[Exercise materials]
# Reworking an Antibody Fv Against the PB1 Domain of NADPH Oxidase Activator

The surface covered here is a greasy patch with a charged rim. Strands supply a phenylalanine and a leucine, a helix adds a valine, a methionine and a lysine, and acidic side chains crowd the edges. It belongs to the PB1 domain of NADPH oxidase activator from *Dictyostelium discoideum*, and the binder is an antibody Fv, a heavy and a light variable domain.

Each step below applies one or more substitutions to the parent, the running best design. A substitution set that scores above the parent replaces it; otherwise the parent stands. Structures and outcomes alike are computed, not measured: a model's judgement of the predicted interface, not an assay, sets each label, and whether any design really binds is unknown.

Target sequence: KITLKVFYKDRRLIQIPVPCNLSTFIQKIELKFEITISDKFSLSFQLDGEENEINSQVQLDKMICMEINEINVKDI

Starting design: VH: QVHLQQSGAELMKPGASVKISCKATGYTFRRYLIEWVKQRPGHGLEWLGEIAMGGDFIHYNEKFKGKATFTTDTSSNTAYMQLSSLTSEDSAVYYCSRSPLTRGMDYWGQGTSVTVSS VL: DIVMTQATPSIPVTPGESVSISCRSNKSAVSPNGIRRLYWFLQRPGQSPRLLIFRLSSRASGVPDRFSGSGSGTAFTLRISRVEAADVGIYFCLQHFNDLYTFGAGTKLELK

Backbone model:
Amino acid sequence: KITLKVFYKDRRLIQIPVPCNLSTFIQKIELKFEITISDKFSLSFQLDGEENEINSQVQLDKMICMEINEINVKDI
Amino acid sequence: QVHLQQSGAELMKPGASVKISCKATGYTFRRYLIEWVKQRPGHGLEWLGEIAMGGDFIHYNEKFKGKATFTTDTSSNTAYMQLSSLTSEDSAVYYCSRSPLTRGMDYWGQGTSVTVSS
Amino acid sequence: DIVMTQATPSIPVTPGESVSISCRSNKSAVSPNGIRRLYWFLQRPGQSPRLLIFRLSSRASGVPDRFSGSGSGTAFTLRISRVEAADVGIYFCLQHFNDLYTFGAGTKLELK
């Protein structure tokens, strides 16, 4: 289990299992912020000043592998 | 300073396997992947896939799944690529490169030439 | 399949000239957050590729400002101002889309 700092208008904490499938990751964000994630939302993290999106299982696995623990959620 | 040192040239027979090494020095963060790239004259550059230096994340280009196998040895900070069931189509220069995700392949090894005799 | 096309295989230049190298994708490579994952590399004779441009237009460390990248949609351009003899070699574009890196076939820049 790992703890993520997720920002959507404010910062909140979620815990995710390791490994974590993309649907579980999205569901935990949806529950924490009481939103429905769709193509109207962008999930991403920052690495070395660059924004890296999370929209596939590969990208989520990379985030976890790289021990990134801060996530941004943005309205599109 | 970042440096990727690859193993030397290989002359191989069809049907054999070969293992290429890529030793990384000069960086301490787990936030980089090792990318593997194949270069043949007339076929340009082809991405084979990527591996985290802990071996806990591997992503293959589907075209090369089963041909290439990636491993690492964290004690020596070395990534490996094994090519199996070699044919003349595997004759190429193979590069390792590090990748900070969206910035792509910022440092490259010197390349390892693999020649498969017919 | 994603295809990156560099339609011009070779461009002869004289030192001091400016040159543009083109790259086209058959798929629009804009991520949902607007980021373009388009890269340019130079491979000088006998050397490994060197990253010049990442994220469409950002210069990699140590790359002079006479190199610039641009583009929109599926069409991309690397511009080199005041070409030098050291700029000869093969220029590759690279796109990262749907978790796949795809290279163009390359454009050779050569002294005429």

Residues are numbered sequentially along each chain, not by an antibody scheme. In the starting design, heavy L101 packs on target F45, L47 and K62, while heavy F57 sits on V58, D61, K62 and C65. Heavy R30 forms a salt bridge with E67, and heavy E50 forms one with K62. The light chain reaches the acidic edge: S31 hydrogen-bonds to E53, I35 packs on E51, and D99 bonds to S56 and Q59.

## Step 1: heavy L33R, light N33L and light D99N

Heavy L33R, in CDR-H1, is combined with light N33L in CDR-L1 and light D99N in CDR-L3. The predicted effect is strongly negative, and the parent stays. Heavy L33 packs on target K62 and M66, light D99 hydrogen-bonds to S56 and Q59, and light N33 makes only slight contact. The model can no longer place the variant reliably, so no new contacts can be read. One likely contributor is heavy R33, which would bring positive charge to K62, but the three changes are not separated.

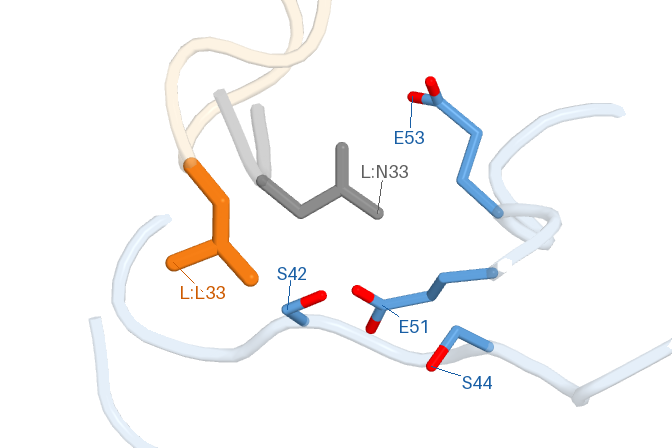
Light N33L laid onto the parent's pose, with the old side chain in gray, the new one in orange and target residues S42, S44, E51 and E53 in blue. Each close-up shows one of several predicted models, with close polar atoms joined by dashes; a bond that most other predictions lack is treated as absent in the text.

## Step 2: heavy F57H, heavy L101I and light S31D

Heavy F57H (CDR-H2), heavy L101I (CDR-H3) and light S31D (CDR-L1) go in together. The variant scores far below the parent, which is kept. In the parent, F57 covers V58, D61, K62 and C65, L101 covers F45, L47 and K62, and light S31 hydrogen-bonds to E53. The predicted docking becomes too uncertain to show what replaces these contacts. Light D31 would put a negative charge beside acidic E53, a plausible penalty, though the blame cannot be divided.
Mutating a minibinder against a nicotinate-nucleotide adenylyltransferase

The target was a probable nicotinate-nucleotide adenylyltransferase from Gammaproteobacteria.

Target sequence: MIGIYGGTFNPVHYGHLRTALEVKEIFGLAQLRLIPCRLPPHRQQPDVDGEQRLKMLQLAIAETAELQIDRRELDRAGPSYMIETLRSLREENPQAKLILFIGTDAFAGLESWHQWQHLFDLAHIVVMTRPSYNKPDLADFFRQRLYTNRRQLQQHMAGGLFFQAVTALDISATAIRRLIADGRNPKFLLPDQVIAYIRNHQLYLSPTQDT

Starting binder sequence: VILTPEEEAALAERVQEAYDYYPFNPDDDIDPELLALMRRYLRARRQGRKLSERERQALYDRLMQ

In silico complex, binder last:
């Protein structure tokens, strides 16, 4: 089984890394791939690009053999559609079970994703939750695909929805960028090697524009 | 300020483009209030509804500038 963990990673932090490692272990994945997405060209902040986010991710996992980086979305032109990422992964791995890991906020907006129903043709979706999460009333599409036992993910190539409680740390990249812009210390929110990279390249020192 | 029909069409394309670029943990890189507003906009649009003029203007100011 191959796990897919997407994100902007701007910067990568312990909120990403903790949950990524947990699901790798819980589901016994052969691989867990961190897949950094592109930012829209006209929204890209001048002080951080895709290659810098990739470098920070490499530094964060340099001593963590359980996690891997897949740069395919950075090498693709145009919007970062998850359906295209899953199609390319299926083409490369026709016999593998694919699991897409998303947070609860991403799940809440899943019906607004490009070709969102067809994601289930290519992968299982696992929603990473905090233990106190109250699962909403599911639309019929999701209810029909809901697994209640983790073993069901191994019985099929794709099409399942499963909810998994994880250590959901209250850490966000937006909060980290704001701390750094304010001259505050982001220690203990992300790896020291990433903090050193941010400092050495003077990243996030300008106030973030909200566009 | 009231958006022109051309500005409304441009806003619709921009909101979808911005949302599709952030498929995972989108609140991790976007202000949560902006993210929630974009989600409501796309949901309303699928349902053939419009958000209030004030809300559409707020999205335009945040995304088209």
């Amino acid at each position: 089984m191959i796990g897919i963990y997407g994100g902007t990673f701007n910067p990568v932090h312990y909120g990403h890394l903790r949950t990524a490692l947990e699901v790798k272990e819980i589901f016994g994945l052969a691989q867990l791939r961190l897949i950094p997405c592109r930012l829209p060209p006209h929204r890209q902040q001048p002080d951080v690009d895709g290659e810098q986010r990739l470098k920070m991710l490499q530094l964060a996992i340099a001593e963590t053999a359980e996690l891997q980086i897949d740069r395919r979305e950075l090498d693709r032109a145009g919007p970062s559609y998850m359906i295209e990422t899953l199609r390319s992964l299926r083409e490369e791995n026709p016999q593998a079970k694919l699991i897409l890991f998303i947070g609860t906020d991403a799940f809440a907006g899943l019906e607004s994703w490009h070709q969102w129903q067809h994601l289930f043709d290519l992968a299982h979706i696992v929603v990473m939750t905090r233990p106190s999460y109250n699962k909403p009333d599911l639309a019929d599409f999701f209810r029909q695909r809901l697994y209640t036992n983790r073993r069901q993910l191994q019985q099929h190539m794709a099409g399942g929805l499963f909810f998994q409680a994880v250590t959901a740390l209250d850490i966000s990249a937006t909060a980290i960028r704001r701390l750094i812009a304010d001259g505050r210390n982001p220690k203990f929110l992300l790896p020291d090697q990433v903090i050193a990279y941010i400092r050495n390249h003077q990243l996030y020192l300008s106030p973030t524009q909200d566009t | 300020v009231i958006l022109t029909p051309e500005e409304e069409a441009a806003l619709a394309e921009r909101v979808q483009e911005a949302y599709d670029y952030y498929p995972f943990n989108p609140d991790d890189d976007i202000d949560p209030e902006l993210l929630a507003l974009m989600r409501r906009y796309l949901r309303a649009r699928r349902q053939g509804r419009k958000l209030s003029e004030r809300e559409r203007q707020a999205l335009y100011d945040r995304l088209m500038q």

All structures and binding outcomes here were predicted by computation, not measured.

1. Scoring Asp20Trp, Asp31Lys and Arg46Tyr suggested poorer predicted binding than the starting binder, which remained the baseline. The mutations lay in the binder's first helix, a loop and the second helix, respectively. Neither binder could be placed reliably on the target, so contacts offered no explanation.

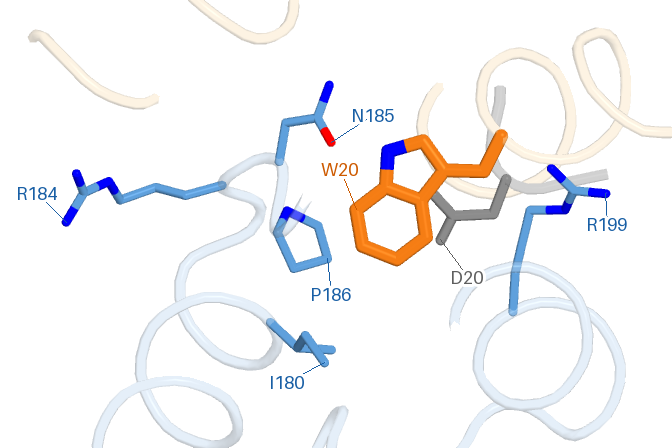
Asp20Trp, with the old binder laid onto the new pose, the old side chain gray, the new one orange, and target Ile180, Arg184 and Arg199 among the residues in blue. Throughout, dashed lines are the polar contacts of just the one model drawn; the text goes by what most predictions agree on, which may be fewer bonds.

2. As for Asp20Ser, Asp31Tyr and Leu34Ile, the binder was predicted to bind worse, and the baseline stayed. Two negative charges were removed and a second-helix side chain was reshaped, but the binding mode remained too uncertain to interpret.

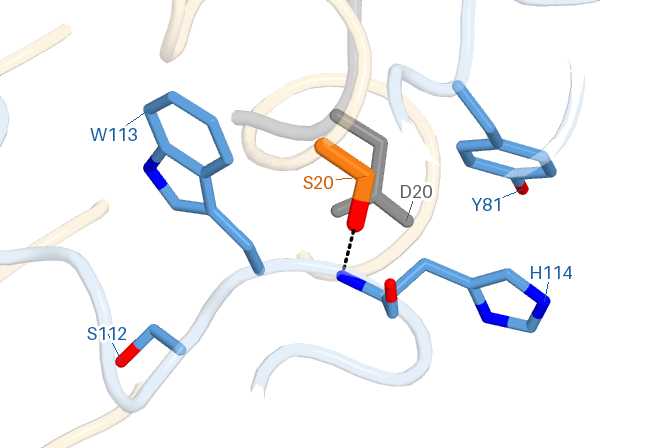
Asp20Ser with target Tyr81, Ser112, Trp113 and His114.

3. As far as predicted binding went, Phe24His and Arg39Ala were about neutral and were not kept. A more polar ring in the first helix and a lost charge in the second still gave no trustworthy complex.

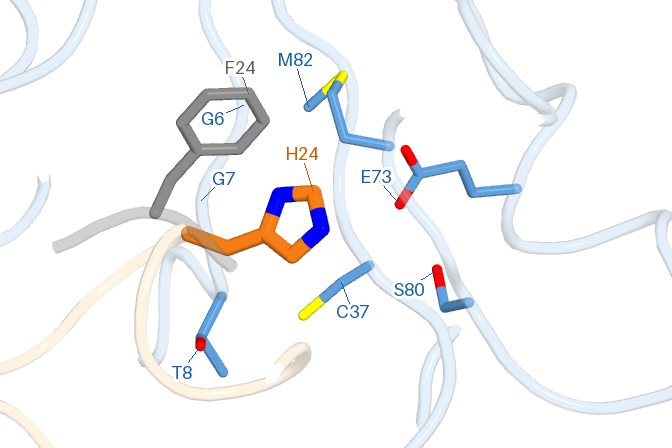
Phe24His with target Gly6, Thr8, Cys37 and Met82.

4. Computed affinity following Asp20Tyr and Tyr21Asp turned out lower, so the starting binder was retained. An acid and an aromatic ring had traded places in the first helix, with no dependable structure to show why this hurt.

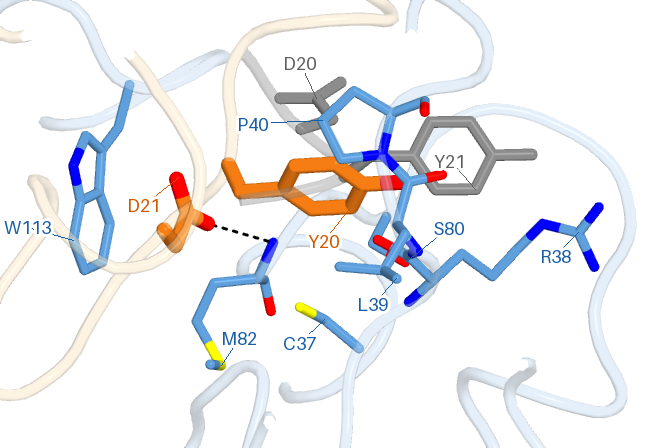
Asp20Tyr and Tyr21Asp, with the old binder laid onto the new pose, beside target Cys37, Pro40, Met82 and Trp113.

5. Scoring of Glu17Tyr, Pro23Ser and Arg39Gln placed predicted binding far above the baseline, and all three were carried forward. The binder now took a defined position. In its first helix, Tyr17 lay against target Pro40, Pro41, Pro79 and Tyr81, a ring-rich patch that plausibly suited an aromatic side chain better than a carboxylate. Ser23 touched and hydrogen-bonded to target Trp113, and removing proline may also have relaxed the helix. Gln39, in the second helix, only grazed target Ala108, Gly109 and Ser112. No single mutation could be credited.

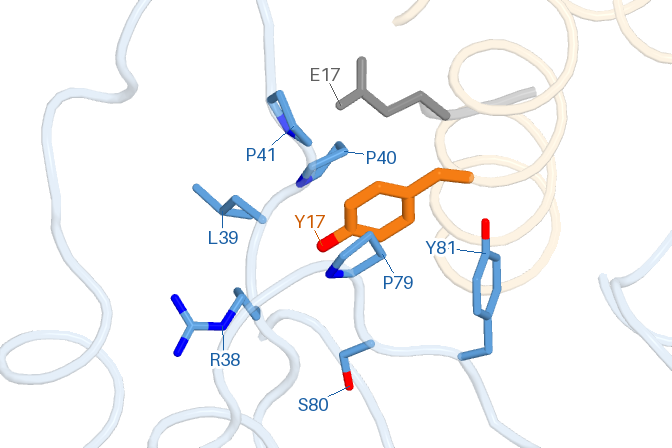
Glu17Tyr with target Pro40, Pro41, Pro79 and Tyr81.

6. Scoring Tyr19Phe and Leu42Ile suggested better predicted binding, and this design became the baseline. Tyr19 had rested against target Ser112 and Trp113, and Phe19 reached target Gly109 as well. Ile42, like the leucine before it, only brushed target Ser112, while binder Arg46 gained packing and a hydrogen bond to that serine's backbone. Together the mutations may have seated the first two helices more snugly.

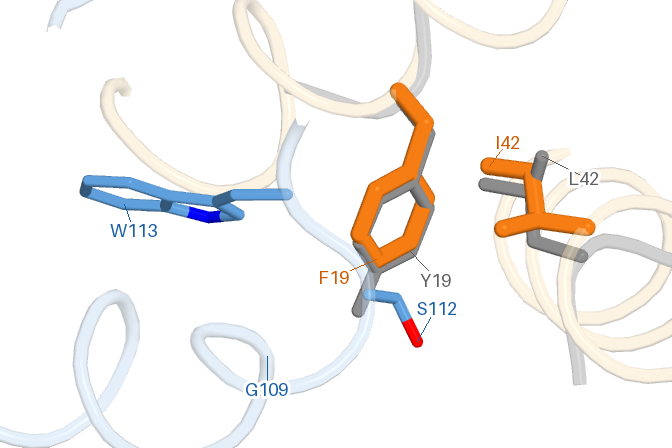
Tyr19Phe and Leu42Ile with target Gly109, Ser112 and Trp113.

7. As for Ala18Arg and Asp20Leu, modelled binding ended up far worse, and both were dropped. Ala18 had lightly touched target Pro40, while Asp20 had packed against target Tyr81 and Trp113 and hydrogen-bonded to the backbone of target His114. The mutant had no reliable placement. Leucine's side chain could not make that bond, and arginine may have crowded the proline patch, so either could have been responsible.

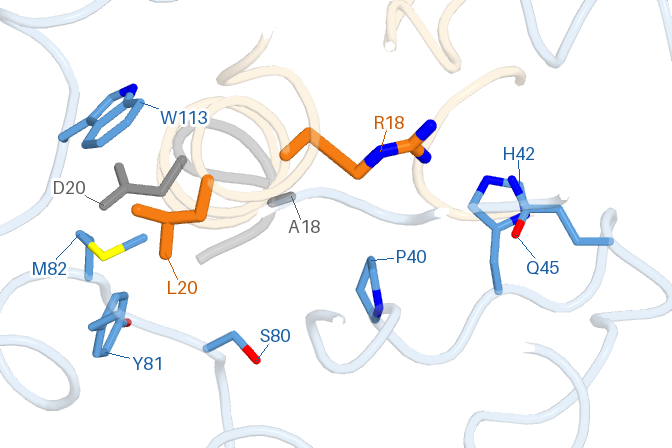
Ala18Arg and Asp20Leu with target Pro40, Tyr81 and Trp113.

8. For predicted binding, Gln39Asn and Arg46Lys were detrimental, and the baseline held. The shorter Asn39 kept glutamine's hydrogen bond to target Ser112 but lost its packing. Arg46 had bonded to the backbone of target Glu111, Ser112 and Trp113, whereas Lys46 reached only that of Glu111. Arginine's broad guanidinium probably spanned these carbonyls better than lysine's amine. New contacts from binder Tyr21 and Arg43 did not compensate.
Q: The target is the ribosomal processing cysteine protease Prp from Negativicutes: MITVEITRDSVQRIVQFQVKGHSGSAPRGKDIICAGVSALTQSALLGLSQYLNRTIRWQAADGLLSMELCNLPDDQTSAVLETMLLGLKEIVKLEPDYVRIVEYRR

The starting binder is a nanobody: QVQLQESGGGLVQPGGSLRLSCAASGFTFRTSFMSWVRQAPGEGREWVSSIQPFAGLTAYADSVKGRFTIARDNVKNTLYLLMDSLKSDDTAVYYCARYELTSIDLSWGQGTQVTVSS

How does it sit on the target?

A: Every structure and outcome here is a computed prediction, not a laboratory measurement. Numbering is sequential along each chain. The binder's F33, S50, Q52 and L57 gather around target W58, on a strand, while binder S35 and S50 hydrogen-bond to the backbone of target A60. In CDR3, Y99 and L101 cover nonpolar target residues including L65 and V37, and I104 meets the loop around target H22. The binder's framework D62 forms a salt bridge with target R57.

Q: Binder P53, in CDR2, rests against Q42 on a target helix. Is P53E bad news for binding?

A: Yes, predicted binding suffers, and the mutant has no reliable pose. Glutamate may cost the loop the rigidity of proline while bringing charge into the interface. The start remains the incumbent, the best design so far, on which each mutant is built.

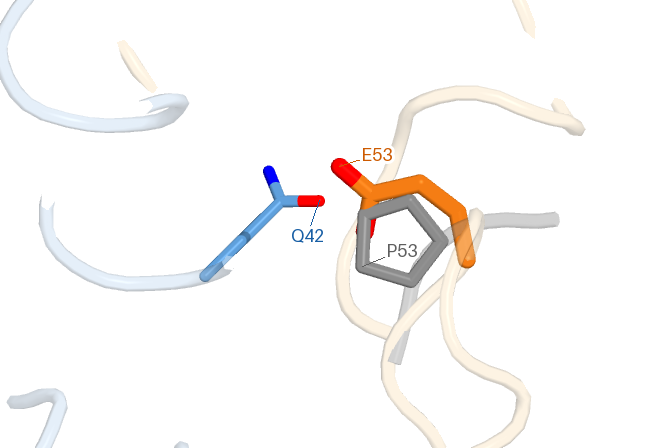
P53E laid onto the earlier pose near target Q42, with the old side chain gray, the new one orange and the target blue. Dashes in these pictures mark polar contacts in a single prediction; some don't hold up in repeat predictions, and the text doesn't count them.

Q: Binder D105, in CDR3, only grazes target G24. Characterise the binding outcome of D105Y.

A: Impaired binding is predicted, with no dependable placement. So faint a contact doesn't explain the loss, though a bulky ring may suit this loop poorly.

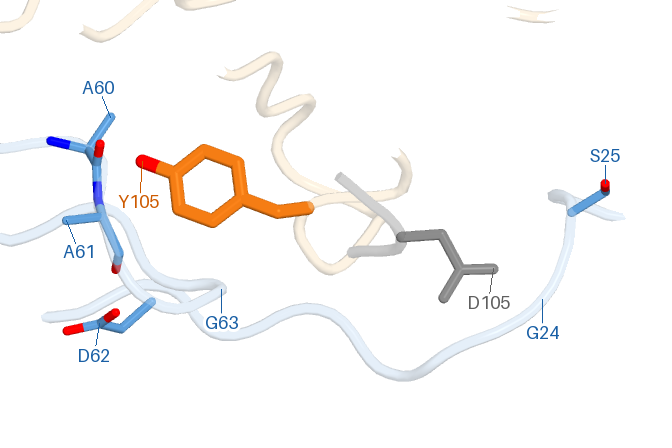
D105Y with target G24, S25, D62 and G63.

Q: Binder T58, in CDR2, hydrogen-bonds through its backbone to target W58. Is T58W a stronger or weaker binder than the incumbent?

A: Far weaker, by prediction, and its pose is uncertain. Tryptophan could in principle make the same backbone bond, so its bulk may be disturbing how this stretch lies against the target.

[Problem to work on] Set down precisely the lines above between the line holding "Mutating a minibinder" and the line holding "In silico complex, binder", inclusive, and nothing beyond them.

[Task result]
Mutating a minibinder against a nicotinate-nucleotide adenylyltransferase

The target was a probable nicotinate-nucleotide adenylyltransferase from Gammaproteobacteria.

Target sequence: MIGIYGGTFNPVHYGHLRTALEVKEIFGLAQLRLIPCRLPPHRQQPDVDGEQRLKMLQLAIAETAELQIDRRELDRAGPSYMIETLRSLREENPQAKLILFIGTDAFAGLESWHQWQHLFDLAHIVVMTRPSYNKPDLADFFRQRLYTNRRQLQQHMAGGLFFQAVTALDISATAIRRLIADGRNPKFLLPDQVIAYIRNHQLYLSPTQDT

Starting binder sequence: VILTPEEEAALAERVQEAYDYYPFNPDDDIDPELLALMRRYLRARRQGRKLSERERQALYDRLMQ

In silico complex, binder last:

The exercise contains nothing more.